Four Scenarios
Last week Mohamed Rifaah al-Tahtawi resigned as spokesman for Al-Azhar, the seat of the Sunni clerical establishment in Cairo. Mohamed Rifaah is twice over an establishment figure. He spent a career in the foreign service as an ambassador and deputy to the foreign minister; after retirement in December 2009, he moved to the office of the grand sheikh of Al-Azhar.
“This youth movement changed our horizon. I didn’t expect it.

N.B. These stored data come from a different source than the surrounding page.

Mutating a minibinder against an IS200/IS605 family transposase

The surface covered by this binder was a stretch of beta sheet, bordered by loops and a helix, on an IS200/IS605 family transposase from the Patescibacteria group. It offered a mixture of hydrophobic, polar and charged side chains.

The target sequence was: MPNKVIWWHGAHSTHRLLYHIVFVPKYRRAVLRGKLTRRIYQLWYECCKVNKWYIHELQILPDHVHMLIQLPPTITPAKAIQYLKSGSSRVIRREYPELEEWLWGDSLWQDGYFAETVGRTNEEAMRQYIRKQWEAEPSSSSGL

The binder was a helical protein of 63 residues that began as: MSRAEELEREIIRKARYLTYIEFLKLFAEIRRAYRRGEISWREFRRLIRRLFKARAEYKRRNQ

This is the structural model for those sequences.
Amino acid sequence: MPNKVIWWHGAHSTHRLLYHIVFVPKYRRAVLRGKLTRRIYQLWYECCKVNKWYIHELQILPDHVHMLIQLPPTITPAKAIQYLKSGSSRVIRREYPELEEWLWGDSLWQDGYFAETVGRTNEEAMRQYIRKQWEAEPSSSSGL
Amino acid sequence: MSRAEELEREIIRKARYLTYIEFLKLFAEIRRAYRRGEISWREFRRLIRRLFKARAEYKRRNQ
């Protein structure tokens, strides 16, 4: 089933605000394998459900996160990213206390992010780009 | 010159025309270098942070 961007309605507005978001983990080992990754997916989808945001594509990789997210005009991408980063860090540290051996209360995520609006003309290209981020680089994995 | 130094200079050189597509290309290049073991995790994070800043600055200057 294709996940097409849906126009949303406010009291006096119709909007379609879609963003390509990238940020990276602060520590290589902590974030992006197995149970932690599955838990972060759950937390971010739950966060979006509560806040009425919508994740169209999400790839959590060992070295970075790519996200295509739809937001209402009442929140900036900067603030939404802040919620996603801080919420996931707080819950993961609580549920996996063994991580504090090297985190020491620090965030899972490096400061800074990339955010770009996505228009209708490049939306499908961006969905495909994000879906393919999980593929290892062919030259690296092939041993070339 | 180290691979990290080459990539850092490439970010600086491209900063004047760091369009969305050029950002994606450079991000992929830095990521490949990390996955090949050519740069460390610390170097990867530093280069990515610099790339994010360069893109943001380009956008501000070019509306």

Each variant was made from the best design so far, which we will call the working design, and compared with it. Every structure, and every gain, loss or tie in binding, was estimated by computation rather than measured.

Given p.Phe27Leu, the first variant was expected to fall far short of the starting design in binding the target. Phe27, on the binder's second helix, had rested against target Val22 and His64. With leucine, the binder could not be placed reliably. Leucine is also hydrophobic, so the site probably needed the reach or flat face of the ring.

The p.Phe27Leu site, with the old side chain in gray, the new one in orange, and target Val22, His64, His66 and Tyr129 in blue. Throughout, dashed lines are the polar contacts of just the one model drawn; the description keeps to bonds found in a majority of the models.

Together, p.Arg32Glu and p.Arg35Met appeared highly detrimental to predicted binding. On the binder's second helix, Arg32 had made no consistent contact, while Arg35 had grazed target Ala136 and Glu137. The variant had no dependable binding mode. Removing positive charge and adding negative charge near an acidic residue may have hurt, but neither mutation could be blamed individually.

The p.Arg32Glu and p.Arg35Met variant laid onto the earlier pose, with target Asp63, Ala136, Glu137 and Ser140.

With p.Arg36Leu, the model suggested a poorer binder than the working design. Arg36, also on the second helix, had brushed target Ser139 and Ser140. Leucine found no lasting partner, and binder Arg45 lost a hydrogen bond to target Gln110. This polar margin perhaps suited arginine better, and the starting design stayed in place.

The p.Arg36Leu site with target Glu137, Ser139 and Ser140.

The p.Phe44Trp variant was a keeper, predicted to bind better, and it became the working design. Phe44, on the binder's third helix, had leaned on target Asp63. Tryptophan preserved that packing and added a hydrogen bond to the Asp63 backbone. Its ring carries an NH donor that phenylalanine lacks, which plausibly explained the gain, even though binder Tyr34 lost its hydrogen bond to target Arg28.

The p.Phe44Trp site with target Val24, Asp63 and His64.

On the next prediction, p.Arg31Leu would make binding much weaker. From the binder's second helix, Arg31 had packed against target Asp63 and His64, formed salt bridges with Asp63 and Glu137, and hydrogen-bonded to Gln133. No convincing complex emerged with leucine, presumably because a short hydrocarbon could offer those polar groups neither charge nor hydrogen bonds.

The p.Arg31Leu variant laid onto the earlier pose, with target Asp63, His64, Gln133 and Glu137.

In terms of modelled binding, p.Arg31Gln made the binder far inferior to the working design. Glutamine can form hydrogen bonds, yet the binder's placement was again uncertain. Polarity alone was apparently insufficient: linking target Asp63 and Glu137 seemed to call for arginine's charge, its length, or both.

I underestimated it,” Mohammed Rifaah told me, explaining his decision to renounce his job and join the revolutionaries. “This is a time to take sides, and I have taken sides.”
He invited me to join him on the curb in an alley off Tahrir Square, behind the makeshift hospital. “Welcome to my office,” he joked. “We are all revolutionaries now.”
He outlined four possible scenarios for the current political standoff:
- Soft transition. Under pressure from the United States and from regime insiders, Mubarak passes power to a more palatable member of the establishment and makes real, but incomplete, reforms to the system. Egypt’s foreign policy would remain unchanged.
- Tahrir Square becomes Hyde Park. The revolutionaries lose their connection to society at large and are allowed to continue their protest, but with marginal impact. The regime wins a war of attrition, and returns “with all its savagery, to take its revenge.”
- Tiananmen Square/Paris Commune. The regimes wipes out the protesters and faces no wider nationwide revolt in response.
- Radicalization. The regime gives no ground and in response the revolutionaries resort to force. The regime falls, along with the system it has built, and is replaced by a popular government after a destructive confrontation.
There are surely other scenarios, but Mohamed Rafaah’s breakdown of the alternatives is instructive. In his view, time does not necessarily favor the regime.